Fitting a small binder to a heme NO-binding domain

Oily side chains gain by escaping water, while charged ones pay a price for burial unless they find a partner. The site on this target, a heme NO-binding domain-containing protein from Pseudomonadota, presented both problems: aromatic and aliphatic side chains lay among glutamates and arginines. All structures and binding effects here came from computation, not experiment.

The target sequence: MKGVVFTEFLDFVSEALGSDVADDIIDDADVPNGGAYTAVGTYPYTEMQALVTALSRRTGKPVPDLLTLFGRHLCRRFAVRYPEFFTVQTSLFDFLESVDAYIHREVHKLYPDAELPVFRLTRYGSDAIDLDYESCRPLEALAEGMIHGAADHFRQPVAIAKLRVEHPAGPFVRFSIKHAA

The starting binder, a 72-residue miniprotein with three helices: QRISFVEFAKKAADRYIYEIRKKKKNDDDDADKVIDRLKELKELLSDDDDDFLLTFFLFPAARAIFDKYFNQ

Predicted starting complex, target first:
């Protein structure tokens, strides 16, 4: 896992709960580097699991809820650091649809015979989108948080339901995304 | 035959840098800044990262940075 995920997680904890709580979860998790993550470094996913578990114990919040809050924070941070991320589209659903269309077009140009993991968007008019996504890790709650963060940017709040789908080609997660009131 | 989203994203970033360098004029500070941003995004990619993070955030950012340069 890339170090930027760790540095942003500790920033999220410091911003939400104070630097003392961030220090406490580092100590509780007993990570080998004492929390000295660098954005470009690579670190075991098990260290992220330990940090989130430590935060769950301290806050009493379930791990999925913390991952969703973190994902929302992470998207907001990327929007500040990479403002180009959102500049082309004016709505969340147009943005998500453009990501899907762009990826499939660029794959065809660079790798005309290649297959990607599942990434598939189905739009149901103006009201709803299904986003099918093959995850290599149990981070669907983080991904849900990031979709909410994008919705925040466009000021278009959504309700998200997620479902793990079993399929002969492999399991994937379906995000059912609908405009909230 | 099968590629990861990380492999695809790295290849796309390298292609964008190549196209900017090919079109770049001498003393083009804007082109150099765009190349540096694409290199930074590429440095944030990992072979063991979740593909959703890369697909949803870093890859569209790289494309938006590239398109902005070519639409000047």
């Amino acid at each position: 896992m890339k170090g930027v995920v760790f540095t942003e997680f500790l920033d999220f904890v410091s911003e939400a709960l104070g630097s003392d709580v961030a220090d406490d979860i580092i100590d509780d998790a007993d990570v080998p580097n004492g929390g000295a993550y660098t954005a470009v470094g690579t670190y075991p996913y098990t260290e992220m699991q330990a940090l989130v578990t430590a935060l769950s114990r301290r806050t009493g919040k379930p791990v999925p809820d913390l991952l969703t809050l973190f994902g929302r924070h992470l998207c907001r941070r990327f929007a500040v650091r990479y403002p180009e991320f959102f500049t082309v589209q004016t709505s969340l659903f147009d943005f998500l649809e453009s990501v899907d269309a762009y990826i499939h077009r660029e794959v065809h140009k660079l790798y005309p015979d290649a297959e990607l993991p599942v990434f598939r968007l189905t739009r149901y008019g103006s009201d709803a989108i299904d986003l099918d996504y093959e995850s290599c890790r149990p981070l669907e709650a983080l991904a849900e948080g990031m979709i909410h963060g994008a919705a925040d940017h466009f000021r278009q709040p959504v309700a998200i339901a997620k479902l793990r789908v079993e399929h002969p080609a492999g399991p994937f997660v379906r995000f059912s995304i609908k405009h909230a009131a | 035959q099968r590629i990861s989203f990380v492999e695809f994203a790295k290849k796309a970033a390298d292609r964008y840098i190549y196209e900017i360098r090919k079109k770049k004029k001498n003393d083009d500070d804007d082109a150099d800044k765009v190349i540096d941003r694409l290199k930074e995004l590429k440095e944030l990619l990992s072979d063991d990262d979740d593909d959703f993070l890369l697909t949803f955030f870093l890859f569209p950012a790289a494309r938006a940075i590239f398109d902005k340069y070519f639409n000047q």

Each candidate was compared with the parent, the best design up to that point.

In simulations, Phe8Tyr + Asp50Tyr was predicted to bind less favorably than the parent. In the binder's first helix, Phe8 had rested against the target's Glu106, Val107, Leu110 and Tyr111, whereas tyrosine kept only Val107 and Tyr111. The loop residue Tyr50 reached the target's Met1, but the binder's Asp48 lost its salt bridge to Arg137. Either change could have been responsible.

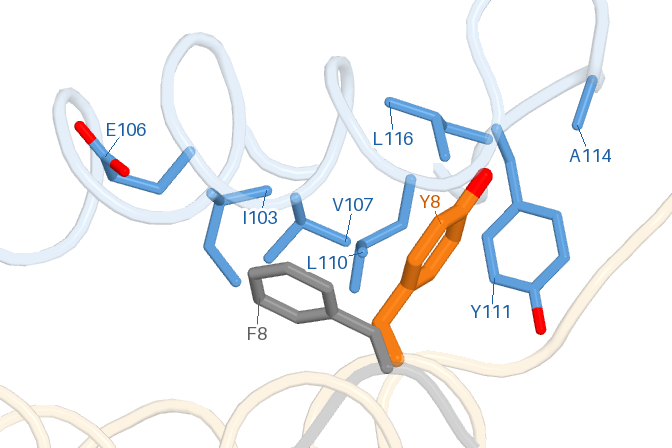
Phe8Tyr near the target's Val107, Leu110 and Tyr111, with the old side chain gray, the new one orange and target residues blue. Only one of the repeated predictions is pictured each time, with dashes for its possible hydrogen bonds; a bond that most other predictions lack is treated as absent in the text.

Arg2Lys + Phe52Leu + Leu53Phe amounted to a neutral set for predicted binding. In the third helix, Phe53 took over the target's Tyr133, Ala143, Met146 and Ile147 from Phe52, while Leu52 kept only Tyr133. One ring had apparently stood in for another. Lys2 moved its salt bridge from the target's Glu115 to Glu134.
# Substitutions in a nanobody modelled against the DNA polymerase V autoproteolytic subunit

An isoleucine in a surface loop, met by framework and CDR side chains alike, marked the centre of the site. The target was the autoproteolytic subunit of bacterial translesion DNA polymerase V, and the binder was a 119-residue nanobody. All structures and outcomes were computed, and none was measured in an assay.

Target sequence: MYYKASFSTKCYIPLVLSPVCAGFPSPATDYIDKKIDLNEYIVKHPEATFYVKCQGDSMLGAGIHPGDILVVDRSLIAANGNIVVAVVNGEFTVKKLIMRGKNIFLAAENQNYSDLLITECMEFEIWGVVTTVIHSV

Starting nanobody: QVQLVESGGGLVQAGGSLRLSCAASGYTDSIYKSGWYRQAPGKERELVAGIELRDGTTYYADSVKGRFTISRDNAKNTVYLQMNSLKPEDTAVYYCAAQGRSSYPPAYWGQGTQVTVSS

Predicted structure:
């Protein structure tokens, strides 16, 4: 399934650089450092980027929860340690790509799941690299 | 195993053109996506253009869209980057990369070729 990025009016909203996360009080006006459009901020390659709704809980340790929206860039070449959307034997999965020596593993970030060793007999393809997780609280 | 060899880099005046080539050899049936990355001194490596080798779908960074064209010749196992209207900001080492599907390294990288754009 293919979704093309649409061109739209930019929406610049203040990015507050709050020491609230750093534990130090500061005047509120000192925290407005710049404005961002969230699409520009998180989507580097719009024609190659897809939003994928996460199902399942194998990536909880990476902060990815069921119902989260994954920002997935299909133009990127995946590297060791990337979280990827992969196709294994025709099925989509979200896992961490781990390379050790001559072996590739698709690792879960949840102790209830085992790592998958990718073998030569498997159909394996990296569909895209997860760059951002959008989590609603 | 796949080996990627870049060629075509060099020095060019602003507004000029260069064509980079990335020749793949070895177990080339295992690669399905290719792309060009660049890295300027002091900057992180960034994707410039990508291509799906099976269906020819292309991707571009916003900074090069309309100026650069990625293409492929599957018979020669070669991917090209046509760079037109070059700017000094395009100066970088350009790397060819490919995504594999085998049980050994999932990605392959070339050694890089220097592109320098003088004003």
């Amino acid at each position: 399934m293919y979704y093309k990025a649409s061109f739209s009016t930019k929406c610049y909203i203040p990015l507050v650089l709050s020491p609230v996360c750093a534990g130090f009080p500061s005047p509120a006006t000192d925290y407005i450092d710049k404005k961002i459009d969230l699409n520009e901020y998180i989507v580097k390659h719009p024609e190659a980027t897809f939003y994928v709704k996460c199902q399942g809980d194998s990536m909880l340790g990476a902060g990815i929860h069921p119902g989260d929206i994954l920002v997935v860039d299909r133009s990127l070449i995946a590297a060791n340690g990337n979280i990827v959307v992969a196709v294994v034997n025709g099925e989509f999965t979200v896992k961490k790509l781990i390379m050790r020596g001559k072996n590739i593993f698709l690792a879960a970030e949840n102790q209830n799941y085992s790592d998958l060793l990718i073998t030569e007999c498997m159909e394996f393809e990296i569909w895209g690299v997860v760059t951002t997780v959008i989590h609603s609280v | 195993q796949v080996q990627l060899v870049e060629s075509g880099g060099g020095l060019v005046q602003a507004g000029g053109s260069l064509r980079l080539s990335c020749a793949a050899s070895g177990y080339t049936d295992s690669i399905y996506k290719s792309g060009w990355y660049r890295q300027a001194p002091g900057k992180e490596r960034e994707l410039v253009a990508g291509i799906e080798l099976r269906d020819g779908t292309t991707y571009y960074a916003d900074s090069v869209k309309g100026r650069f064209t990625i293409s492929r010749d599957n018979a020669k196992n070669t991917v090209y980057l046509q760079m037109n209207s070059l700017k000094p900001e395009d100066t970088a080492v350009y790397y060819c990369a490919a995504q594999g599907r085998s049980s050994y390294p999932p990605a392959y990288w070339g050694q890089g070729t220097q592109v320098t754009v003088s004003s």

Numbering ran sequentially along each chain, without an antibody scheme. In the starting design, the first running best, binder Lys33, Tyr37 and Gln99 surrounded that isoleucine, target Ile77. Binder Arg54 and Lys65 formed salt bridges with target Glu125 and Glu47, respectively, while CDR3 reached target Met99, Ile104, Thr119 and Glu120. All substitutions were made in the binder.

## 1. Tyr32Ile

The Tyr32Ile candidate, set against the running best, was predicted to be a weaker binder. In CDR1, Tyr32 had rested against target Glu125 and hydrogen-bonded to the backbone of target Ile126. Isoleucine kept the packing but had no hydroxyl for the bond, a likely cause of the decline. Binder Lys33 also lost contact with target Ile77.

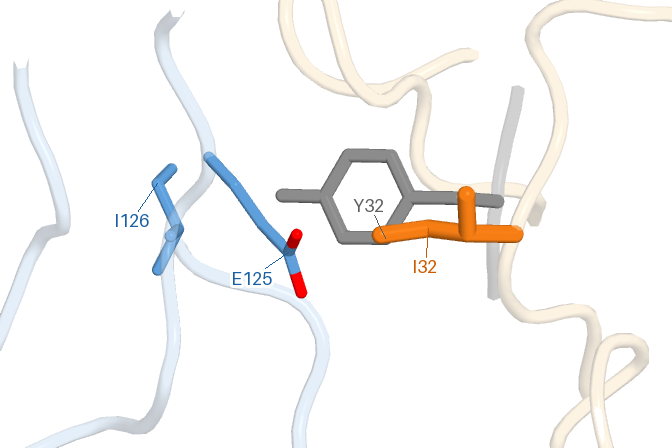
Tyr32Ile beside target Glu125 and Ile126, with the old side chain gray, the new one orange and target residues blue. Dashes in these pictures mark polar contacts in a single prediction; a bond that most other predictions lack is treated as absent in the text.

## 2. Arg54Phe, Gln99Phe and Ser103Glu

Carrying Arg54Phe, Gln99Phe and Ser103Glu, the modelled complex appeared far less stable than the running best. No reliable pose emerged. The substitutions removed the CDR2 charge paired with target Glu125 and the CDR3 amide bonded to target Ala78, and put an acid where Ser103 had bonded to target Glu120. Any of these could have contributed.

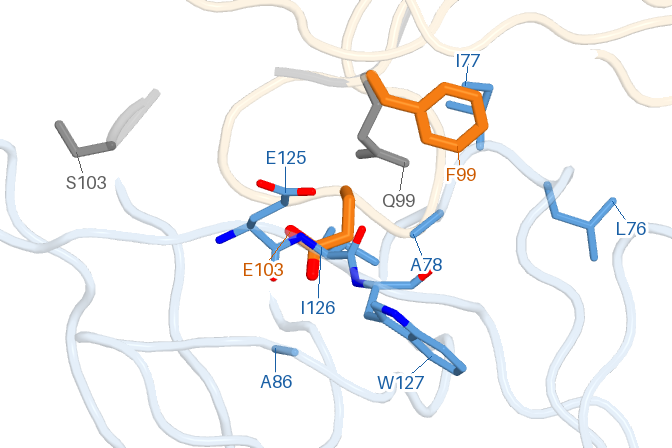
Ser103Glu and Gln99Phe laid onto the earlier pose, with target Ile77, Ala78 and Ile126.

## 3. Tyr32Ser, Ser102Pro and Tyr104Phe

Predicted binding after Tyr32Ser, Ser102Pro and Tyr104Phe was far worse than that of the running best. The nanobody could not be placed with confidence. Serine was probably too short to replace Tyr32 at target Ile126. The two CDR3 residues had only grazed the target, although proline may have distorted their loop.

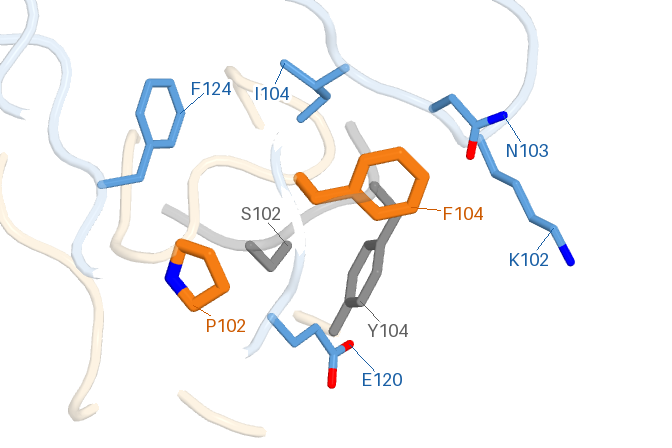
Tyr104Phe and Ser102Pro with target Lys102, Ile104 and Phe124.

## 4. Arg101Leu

**WORK INSTRUCTION**
Reproduce each line from the data that has "lack" in it.

**SOLUTION**
Phe8Tyr near the target's Val107, Leu110 and Tyr111, with the old side chain gray, the new one orange and target residues blue. Only one of the repeated predictions is pictured each time, with dashes for its possible hydrogen bonds; a bond that most other predictions lack is treated as absent in the text.
Tyr32Ile beside target Glu125 and Ile126, with the old side chain gray, the new one orange and target residues blue. Dashes in these pictures mark polar contacts in a single prediction; a bond that most other predictions lack is treated as absent in the text.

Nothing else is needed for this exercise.